После паузы голос произнес:
— Хорошо. Я дам тебе передохнуть. Сегодня. Верь в себя.
Коль всегда так говорил. Зуд в ухе постепенно утих, и Юзи облегченно вздохнул. Многие люди слышат такие голоса, он знал, что слышат. Но у него по-другому. Он всегда слышал только один и называл его Коль, что на иврите означало «голос». Коль всегда был женским, очень спокойным, почти гипнотическим, с металлической ноткой. Временами он будто бы делался старше, обычно когда дела принимали серьезный оборот. Иногда голос молчал днями напролет, предоставляя Юзи разбираться самому. А бывало, что Коль не оставлял его круглые сутки, зудел за левым ухом, как торговка рыбой. Он часто сводил Юзи с ума. И всегда старался, чтобы тот ему отвечал.

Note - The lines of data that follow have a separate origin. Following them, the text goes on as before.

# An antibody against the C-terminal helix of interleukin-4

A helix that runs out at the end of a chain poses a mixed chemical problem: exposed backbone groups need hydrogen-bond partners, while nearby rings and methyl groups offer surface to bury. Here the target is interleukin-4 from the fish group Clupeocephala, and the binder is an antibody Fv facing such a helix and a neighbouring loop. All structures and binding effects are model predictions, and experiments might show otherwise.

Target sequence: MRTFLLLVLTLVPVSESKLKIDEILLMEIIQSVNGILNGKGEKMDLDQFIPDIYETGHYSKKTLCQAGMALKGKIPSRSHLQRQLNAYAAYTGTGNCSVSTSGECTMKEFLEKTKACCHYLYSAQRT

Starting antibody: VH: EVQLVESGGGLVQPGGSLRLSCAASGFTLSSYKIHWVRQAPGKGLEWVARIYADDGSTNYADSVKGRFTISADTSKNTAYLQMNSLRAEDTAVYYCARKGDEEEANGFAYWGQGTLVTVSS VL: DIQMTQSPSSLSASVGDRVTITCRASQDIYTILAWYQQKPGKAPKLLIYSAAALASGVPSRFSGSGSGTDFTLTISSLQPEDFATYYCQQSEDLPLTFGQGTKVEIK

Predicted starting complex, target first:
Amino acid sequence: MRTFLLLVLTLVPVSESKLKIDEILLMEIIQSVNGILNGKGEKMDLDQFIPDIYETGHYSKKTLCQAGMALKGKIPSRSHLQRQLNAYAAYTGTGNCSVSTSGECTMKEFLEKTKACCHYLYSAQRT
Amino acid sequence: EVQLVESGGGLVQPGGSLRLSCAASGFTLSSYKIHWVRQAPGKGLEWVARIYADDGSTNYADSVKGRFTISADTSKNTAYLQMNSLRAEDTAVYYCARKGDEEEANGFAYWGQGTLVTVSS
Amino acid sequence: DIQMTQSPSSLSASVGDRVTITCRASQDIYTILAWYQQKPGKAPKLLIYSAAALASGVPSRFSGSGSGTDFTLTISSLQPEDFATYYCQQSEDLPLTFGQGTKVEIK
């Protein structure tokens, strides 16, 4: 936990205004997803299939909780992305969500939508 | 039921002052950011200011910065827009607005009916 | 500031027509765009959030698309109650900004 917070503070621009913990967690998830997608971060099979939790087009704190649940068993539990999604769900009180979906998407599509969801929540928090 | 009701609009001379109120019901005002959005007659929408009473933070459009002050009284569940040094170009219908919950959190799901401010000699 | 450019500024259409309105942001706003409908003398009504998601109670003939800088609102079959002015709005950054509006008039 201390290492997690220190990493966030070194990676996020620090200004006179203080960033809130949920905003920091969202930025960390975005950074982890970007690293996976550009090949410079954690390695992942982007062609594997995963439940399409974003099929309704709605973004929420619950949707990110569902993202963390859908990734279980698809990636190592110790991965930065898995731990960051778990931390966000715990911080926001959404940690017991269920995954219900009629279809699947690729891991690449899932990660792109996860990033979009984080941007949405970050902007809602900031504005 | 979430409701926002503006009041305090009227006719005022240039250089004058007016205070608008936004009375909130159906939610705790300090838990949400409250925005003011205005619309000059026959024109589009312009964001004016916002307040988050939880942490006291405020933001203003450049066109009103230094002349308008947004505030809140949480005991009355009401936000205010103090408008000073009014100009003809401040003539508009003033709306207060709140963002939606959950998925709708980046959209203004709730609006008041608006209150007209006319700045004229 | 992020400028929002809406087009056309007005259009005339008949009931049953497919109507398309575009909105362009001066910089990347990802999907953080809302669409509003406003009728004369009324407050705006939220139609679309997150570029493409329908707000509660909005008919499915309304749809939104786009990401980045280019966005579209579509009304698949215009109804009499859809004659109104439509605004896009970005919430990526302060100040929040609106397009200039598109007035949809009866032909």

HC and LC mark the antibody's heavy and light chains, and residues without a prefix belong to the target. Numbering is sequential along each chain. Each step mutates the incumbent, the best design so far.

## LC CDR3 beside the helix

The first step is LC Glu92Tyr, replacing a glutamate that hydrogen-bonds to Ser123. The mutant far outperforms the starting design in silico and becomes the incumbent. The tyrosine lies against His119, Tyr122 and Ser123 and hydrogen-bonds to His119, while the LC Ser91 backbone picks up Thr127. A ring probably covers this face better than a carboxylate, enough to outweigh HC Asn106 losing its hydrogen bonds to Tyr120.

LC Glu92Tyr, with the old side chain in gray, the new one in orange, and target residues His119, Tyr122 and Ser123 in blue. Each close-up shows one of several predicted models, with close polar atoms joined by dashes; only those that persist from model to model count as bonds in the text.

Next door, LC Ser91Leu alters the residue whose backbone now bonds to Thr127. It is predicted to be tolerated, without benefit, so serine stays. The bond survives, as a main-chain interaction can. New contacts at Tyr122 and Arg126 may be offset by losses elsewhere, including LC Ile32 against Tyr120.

Но на сегодня Коль пообещал оставить Юзи в покое, и тот воспользуется этим сполна. Он как можно глубже зарылся головой в подушку и позволил мыслям растечься во все стороны. Сна не пришлось долго ждать. Но вместе с ним пришли кошмары. Юзи следовало это предвидеть. Брюссель, блистающий дипломатический Брюссель. Собственная рука вытягивается перед ним, как бледный трезубец. Холодное соприкосновение его ладони с грудью женщины, сильнейший толчок. Ее лицо, перекошенное от запоздалого ужаса, запрокидывающееся назад, когда она летит спиной вперед на дорогу. Ее волосы лентами и кольцами расплескиваются по ночному небу, голова ударяется о лобовое стекло мчащегося «мерседеса»; подброшенное в воздух тело, черная шляпка. Один-единственный вскрик. Его первое убийство для Бюро.
В половине четвертого Юзи опять проснулся, и на этот раз встал с постели. Где-то играла музыка, он слышал, как она пробивалась сквозь половицы. Он взял из холодильника клубничный мусс, содрал крышку и принялся ложка за ложкой отправлять его в рот. Потом включил свои два телевизора; их приходилось использовать в паре, потому что один не показывал картинку, а на другом не было звука. Юзи раздвинул занавески и выглянул в летний день, почесывая чумную голову. У разбитой автобусной остановки стайка детей играла в футбол куском асфальта. Юзи снова задернул занавески и раскурил следующую сигарету. Поддавшись импульсу, он оперся ступней о ножку кофейного столика со стеклянной крышкой и надавил; тяжелый, слишком тяжелый для обычного стола. Хорошо. Его «слик» на месте.
В ванной Юзи открутил душевую лейку и постучал ею о раковину, потом поскреб ее ложкой. Он читал, что в грязных душах заводятся микроорганизмы, которые, попадая в дыхательные пути, могут разрушать легкие. Отчистив лейку, Юзи бросил окурок в унитаз и принял холодный душ. Потом заполз в свою одежку, как улитка в ракушку, и стряхнул влагу с волос.
В квартире было жарко. Эта жара чем-то напомнила ему о летних днях его юности. О том лете, когда он, четырнадцатилетний, завоевал национальный приз по стрельбе среди юниоров, выбив 197 из 200 старой винтовкой-штуцером. Родители рассказывали об этом каждому встречному; этому завидовал весь «Гдудей ноар иври», Батальон еврейской молодежи. «Начало блестящей карьеры», — с горечью подумал Юзи.